- **Directions**:
Take the entries that follow and return exactly the lines from the one holding "All structures and" through the one holding "What happens when", both included. Nothing else is needed.

Dataset excerpts
"""
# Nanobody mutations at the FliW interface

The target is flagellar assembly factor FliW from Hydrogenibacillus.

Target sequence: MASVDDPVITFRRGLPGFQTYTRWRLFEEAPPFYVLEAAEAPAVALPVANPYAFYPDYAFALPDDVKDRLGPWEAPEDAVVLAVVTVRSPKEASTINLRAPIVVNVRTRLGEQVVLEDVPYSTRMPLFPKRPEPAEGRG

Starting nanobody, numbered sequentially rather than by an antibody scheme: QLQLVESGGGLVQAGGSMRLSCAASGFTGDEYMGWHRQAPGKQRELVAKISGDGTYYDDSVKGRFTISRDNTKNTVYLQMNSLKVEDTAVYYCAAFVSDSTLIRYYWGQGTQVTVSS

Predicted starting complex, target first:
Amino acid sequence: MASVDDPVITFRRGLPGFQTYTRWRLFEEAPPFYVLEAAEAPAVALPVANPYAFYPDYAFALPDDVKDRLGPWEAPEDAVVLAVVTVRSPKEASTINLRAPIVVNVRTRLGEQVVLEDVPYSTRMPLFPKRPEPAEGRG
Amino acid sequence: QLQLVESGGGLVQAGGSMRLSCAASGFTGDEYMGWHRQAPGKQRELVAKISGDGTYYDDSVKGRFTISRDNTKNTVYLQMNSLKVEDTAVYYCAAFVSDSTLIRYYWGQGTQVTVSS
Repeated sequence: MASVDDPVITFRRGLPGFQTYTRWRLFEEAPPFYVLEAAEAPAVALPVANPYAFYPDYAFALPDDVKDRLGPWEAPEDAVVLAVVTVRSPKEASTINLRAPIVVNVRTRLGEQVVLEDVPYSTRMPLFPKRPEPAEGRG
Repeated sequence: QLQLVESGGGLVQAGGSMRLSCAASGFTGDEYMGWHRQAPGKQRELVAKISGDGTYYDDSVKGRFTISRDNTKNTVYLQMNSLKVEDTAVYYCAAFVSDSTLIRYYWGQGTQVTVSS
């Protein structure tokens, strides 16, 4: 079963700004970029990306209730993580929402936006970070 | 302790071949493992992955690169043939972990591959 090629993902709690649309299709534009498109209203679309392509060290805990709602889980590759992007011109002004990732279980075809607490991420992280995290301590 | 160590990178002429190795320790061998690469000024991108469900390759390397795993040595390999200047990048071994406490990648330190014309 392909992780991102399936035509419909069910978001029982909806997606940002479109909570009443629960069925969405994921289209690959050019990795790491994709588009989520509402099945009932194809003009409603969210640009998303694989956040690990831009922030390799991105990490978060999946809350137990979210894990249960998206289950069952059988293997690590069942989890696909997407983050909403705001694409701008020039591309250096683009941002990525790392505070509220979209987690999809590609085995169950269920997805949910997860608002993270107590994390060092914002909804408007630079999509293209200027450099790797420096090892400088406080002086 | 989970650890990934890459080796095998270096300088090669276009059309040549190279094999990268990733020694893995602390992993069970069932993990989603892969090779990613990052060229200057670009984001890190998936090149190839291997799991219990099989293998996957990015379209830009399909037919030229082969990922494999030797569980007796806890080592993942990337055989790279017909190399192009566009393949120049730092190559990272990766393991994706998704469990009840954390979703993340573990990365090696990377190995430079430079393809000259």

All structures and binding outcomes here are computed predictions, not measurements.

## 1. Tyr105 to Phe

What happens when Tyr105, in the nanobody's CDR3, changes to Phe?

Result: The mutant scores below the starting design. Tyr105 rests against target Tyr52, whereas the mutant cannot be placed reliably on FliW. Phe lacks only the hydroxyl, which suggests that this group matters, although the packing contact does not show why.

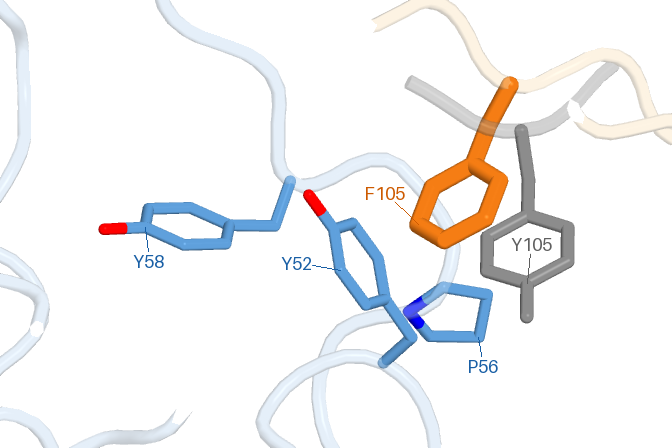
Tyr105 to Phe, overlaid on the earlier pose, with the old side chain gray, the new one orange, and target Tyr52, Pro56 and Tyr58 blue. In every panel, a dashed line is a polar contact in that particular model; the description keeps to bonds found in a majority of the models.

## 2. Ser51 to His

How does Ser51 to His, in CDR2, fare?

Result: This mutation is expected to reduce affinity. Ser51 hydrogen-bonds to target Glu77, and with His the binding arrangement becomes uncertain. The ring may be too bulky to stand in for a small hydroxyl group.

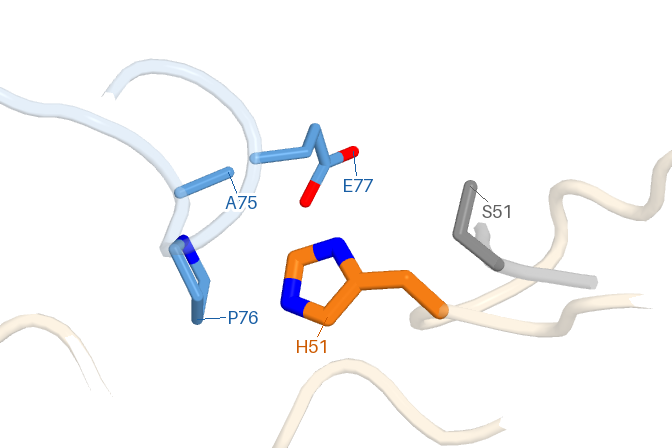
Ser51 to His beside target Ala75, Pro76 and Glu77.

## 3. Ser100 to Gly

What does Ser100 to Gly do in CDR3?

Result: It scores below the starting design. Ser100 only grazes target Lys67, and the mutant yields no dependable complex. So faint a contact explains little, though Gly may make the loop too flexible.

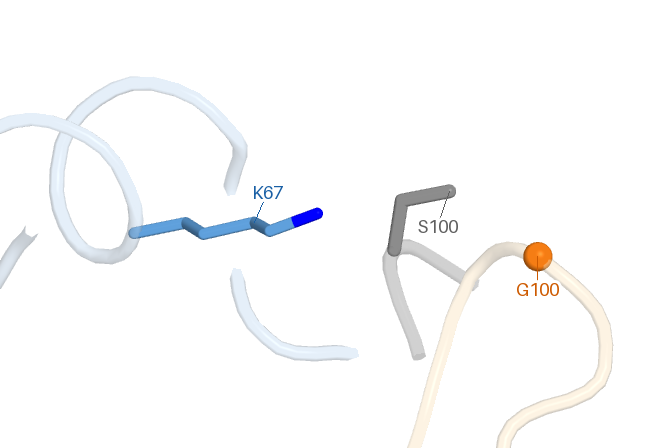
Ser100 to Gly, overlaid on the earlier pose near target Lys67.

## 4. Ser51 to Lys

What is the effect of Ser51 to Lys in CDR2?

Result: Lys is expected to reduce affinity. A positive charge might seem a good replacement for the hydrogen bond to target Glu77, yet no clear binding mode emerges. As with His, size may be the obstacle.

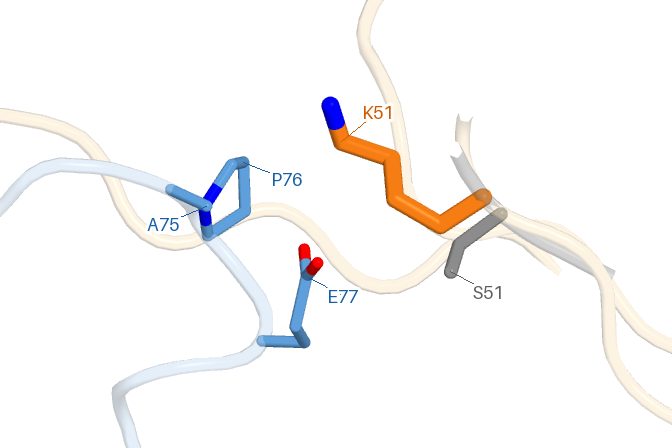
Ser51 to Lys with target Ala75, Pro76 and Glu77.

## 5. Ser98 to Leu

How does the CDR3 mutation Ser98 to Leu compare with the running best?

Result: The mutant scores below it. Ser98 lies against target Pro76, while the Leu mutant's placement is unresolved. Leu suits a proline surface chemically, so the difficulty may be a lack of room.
"""
- **Solution**:
All structures and binding outcomes here are computed predictions, not measurements.

## 1. Tyr105 to Phe

What happens when Tyr105, in the nanobody's CDR3, changes to Phe?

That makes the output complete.